ACTIVITY:
Please return each of the entries exactly, minus their pictures.

Stored items from a collection

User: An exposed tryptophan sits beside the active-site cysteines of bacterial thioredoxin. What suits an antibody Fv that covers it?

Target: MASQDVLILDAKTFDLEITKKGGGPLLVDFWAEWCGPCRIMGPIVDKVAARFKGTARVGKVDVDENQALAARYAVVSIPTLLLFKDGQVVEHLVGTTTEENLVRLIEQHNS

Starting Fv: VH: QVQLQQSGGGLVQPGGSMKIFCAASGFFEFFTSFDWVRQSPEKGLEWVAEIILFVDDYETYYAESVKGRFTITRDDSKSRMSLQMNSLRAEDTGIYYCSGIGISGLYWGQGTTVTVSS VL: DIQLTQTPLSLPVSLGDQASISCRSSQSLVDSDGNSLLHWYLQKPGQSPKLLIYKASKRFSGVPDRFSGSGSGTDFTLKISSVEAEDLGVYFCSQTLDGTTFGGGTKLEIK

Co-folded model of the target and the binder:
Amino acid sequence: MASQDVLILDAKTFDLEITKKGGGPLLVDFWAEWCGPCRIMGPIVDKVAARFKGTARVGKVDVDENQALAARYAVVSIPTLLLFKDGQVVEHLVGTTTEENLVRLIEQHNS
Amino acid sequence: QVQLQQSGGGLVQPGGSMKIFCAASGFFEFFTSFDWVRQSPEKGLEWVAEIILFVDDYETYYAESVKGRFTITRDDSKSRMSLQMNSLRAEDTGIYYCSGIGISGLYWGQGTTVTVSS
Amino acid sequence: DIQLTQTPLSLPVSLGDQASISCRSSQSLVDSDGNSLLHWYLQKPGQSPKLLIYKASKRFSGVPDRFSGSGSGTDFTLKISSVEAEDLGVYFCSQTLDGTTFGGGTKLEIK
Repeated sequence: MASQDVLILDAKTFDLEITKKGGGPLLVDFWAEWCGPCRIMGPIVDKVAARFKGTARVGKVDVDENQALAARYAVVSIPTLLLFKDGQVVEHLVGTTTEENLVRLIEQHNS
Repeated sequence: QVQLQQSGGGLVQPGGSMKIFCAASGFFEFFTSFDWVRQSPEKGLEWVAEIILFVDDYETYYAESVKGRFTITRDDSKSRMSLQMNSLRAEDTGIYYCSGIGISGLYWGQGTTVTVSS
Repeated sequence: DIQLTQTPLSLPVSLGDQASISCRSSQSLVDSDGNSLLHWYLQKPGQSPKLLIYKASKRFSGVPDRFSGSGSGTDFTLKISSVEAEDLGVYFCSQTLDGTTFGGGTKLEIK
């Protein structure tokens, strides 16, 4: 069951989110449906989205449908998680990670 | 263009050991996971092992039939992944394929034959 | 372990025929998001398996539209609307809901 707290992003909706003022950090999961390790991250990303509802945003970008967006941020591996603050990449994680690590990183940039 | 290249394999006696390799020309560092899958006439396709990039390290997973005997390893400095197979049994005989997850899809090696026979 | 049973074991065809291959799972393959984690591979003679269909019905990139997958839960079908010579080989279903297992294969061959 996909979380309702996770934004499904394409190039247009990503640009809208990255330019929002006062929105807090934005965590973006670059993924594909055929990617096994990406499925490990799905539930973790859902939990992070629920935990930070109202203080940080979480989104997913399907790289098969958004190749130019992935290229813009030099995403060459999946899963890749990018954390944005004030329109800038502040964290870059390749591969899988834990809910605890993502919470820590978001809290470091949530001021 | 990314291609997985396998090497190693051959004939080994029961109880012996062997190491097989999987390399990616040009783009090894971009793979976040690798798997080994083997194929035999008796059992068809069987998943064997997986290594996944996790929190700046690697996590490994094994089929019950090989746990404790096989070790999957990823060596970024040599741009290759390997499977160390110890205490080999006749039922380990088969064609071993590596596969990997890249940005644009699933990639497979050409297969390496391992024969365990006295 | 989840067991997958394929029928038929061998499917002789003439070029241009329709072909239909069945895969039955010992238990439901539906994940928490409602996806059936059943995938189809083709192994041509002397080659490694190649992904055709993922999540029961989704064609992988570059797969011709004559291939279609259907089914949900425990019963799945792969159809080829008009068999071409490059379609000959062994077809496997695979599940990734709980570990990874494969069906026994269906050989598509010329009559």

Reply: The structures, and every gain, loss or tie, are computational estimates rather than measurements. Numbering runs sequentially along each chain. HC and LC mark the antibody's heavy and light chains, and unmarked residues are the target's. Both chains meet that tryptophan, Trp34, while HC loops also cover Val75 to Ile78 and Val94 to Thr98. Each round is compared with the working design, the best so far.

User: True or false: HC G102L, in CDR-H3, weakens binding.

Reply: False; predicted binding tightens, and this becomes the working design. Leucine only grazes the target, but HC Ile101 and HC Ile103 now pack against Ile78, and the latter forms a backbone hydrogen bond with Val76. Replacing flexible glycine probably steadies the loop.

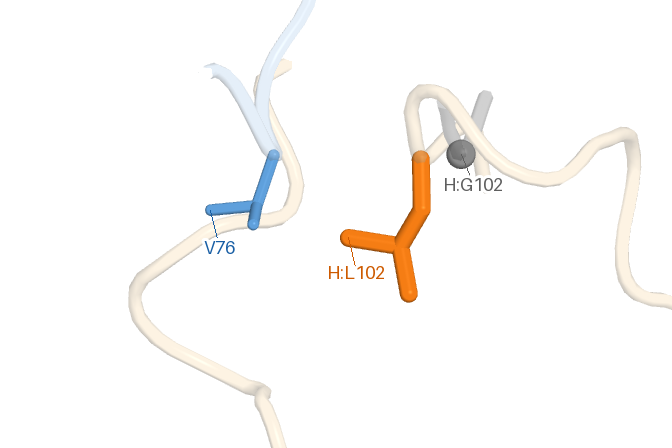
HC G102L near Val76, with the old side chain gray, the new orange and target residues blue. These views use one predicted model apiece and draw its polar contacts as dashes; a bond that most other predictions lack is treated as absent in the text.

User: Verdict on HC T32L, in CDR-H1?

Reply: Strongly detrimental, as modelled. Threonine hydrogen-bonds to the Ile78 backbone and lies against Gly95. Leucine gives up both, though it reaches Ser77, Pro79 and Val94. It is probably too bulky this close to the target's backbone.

TASK SOLUTION:
User: An exposed tryptophan sits beside the active-site cysteines of bacterial thioredoxin. What suits an antibody Fv that covers it?

Target: MASQDVLILDAKTFDLEITKKGGGPLLVDFWAEWCGPCRIMGPIVDKVAARFKGTARVGKVDVDENQALAARYAVVSIPTLLLFKDGQVVEHLVGTTTEENLVRLIEQHNS

Starting Fv: VH: QVQLQQSGGGLVQPGGSMKIFCAASGFFEFFTSFDWVRQSPEKGLEWVAEIILFVDDYETYYAESVKGRFTITRDDSKSRMSLQMNSLRAEDTGIYYCSGIGISGLYWGQGTTVTVSS VL: DIQLTQTPLSLPVSLGDQASISCRSSQSLVDSDGNSLLHWYLQKPGQSPKLLIYKASKRFSGVPDRFSGSGSGTDFTLKISSVEAEDLGVYFCSQTLDGTTFGGGTKLEIK

Co-folded model of the target and the binder:
Amino acid sequence: MASQDVLILDAKTFDLEITKKGGGPLLVDFWAEWCGPCRIMGPIVDKVAARFKGTARVGKVDVDENQALAARYAVVSIPTLLLFKDGQVVEHLVGTTTEENLVRLIEQHNS
Amino acid sequence: QVQLQQSGGGLVQPGGSMKIFCAASGFFEFFTSFDWVRQSPEKGLEWVAEIILFVDDYETYYAESVKGRFTITRDDSKSRMSLQMNSLRAEDTGIYYCSGIGISGLYWGQGTTVTVSS
Amino acid sequence: DIQLTQTPLSLPVSLGDQASISCRSSQSLVDSDGNSLLHWYLQKPGQSPKLLIYKASKRFSGVPDRFSGSGSGTDFTLKISSVEAEDLGVYFCSQTLDGTTFGGGTKLEIK
Repeated sequence: MASQDVLILDAKTFDLEITKKGGGPLLVDFWAEWCGPCRIMGPIVDKVAARFKGTARVGKVDVDENQALAARYAVVSIPTLLLFKDGQVVEHLVGTTTEENLVRLIEQHNS
Repeated sequence: QVQLQQSGGGLVQPGGSMKIFCAASGFFEFFTSFDWVRQSPEKGLEWVAEIILFVDDYETYYAESVKGRFTITRDDSKSRMSLQMNSLRAEDTGIYYCSGIGISGLYWGQGTTVTVSS
Repeated sequence: DIQLTQTPLSLPVSLGDQASISCRSSQSLVDSDGNSLLHWYLQKPGQSPKLLIYKASKRFSGVPDRFSGSGSGTDFTLKISSVEAEDLGVYFCSQTLDGTTFGGGTKLEIK
């Protein structure tokens, strides 16, 4: 069951989110449906989205449908998680990670 | 263009050991996971092992039939992944394929034959 | 372990025929998001398996539209609307809901 707290992003909706003022950090999961390790991250990303509802945003970008967006941020591996603050990449994680690590990183940039 | 290249394999006696390799020309560092899958006439396709990039390290997973005997390893400095197979049994005989997850899809090696026979 | 049973074991065809291959799972393959984690591979003679269909019905990139997958839960079908010579080989279903297992294969061959 996909979380309702996770934004499904394409190039247009990503640009809208990255330019929002006062929105807090934005965590973006670059993924594909055929990617096994990406499925490990799905539930973790859902939990992070629920935990930070109202203080940080979480989104997913399907790289098969958004190749130019992935290229813009030099995403060459999946899963890749990018954390944005004030329109800038502040964290870059390749591969899988834990809910605890993502919470820590978001809290470091949530001021 | 990314291609997985396998090497190693051959004939080994029961109880012996062997190491097989999987390399990616040009783009090894971009793979976040690798798997080994083997194929035999008796059992068809069987998943064997997986290594996944996790929190700046690697996590490994094994089929019950090989746990404790096989070790999957990823060596970024040599741009290759390997499977160390110890205490080999006749039922380990088969064609071993590596596969990997890249940005644009699933990639497979050409297969390496391992024969365990006295 | 989840067991997958394929029928038929061998499917002789003439070029241009329709072909239909069945895969039955010992238990439901539906994940928490409602996806059936059943995938189809083709192994041509002397080659490694190649992904055709993922999540029961989704064609992988570059797969011709004559291939279609259907089914949900425990019963799945792969159809080829008009068999071409490059379609000959062994077809496997695979599940990734709980570990990874494969069906026994269906050989598509010329009559």

Reply: The structures, and every gain, loss or tie, are computational estimates rather than measurements. Numbering runs sequentially along each chain. HC and LC mark the antibody's heavy and light chains, and unmarked residues are the target's. Both chains meet that tryptophan, Trp34, while HC loops also cover Val75 to Ile78 and Val94 to Thr98. Each round is compared with the working design, the best so far.

User: True or false: HC G102L, in CDR-H3, weakens binding.

Reply: False; predicted binding tightens, and this becomes the working design. Leucine only grazes the target, but HC Ile101 and HC Ile103 now pack against Ile78, and the latter forms a backbone hydrogen bond with Val76. Replacing flexible glycine probably steadies the loop.

HC G102L near Val76, with the old side chain gray, the new orange and target residues blue. These views use one predicted model apiece and draw its polar contacts as dashes; a bond that most other predictions lack is treated as absent in the text.

User: Verdict on HC T32L, in CDR-H1?

Reply: Strongly detrimental, as modelled. Threonine hydrogen-bonds to the Ile78 backbone and lies against Gly95. Leucine gives up both, though it reaches Ser77, Pro79 and Val94. It is probably too bulky this close to the target's backbone.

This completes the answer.